Description of holotypic male, form I. Body slightly depressed dorsoventrally, carapace wider than abdomen (17.4 and 15.2 mm, respectively). Greatest width of carapace larger than height at caudodorsal margin of cervical groove (17.4 and 15.8 mm, respectively). Postorbital carapace length 78.1% of total length of carapace. Areola 5.3 times longer (11.4 mm) than wide (2.1 mm) with three punctations across narrowest part; length of areola 34.9% of total length of carapace. Rostrum deeply excavated dorsally, floor smooth, lacking carina; margins thickened, straight and slightly converging, terminating in corneous spiniform marginal tubercles. Acumen long and terminating in corneous spine, reaching posterior margin of third antennal peduncle. Postorbital ridges well developed, terminating in corneous spines. Suborbital angles obsolete. Two corneous cervical spines on righthand side, dorsal most spine less than half the length of more ventrally located spine, single spine on lefthand side broken off. Antennal scale as in Diagnosis. Right antennal scale 7.0 mm long, 2.5 mm wide. Epistome as in Diagnosis. Abdomen longer than carapace (34.7 and 32.5 mm, respectively). Cephalic section of telson bearing two spines in each caudolateral corner, more mesial pair movable. Proximal podomere of uropod with spine extending over mesial ramus and spine in caudolateral corner extending over lateral ramus. Caudal margin of cephalic section of lateral ramus with 18 (left) and 15 (right) fixed spines and one movable spine in caudolateral corner, lateral ramus with median ridge terminating in spine. Lateral margin of mesial ramus terminating in spine; mesial ramus with prominent median ridge terminating in premarginal spine. Dorsal surfaces of telson and uropods setiferous.

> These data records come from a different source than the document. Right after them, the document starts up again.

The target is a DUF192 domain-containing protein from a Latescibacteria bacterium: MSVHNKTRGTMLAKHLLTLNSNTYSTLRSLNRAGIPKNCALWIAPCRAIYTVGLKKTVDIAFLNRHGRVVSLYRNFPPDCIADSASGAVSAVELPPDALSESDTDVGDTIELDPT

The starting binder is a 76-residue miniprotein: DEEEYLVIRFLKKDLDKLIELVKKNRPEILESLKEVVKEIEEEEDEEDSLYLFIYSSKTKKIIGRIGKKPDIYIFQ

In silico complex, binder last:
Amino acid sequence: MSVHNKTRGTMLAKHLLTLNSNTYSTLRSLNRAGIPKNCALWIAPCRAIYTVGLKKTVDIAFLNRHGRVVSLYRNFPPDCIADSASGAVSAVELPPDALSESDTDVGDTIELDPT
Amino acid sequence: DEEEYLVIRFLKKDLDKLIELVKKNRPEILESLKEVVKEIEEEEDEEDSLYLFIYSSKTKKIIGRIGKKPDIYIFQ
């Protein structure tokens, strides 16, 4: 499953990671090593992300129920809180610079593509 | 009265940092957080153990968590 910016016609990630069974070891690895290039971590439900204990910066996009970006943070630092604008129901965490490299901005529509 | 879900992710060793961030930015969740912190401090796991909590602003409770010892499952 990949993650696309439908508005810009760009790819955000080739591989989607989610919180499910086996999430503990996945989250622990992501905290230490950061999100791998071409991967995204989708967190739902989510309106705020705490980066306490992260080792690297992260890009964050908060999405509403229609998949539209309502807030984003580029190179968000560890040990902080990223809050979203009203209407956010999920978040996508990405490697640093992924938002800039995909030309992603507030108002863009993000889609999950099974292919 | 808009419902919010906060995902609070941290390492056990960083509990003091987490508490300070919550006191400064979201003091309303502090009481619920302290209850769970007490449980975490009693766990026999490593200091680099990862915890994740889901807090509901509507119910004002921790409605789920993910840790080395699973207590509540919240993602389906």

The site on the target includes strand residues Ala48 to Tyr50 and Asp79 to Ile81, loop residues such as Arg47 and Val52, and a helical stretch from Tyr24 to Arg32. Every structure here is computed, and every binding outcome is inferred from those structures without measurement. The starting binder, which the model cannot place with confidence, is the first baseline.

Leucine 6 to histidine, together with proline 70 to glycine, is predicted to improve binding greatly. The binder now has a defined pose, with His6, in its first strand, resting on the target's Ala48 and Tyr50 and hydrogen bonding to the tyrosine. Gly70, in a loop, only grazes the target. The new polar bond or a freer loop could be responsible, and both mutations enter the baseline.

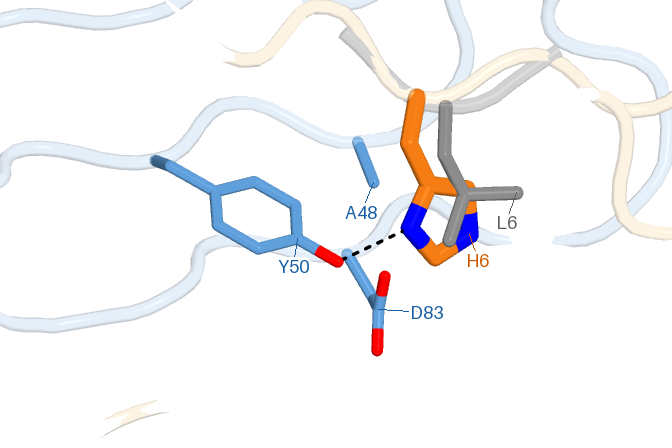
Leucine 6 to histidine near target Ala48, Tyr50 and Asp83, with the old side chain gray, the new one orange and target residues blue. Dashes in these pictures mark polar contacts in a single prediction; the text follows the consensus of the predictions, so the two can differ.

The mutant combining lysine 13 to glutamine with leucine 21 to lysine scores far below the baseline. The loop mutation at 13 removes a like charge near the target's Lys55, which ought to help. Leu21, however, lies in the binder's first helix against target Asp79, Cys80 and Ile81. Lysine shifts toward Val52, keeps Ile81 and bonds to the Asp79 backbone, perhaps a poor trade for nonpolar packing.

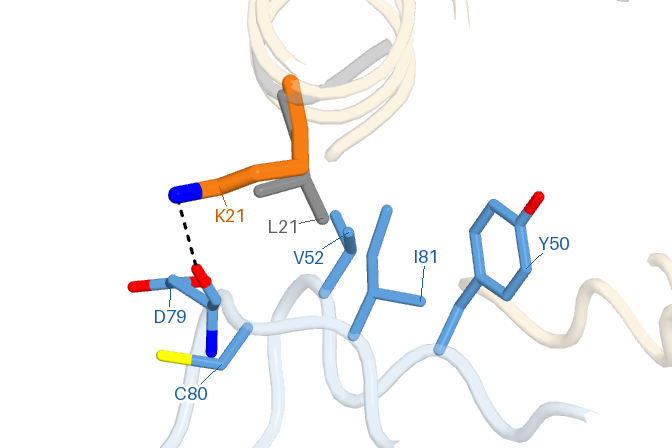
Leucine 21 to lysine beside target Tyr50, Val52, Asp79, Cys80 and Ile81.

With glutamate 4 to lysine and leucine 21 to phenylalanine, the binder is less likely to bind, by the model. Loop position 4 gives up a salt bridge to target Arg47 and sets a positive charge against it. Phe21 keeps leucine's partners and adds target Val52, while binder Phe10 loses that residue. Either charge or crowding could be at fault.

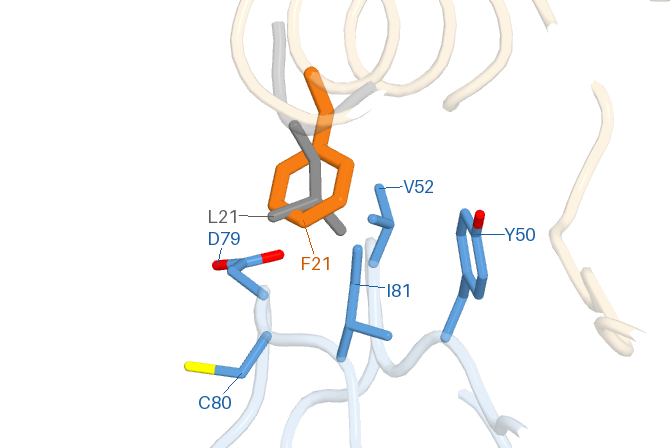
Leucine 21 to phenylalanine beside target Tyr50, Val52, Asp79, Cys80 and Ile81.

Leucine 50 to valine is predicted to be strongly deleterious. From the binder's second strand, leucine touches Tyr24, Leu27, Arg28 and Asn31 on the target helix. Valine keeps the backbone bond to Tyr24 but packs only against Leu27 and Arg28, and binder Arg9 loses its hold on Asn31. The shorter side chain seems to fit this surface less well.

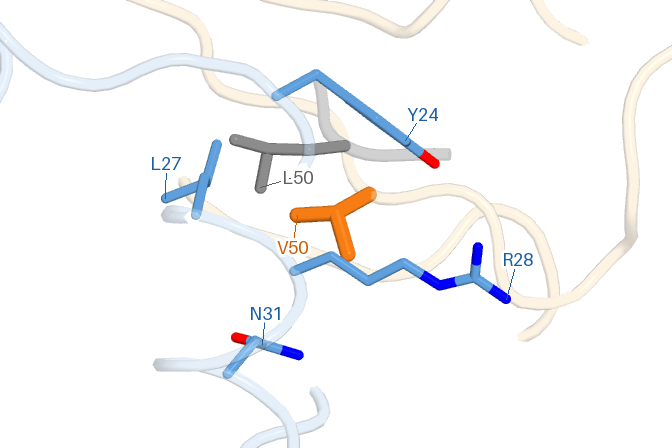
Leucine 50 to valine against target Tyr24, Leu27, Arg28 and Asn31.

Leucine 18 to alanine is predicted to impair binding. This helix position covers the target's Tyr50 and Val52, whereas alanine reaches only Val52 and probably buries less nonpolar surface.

Mesial surface of palm of left chela with two rows of tubercles, nine tubercles in each row, with an additional three interspersed tubercles between. Mesial and lateral surfaces of chela, and opposable margins of fingers, covered with punctations; dorsal surface with scattered punctations, ventral side with scattered puncations mostly along lateral edge. Dorsal surface of finger of propodus with slight submedian longitudinal ridge, more pronounced near tip of finger; basal half of opposable margin with six tubercles, first two roughly the same size, third tubercle from base of finger largest, remaining three tubercles slightly decreasing in size toward tip of finger. Dorsal surface of dactyl with weak submedian longitudinal ridge flanked by setiferous punctations; basal half of opposable margin with five tubercles, first three of roughly the same size, fourth tubercle largest, fifth slightly smaller than first three. Propodus and dactyl with subterminal corneous tip.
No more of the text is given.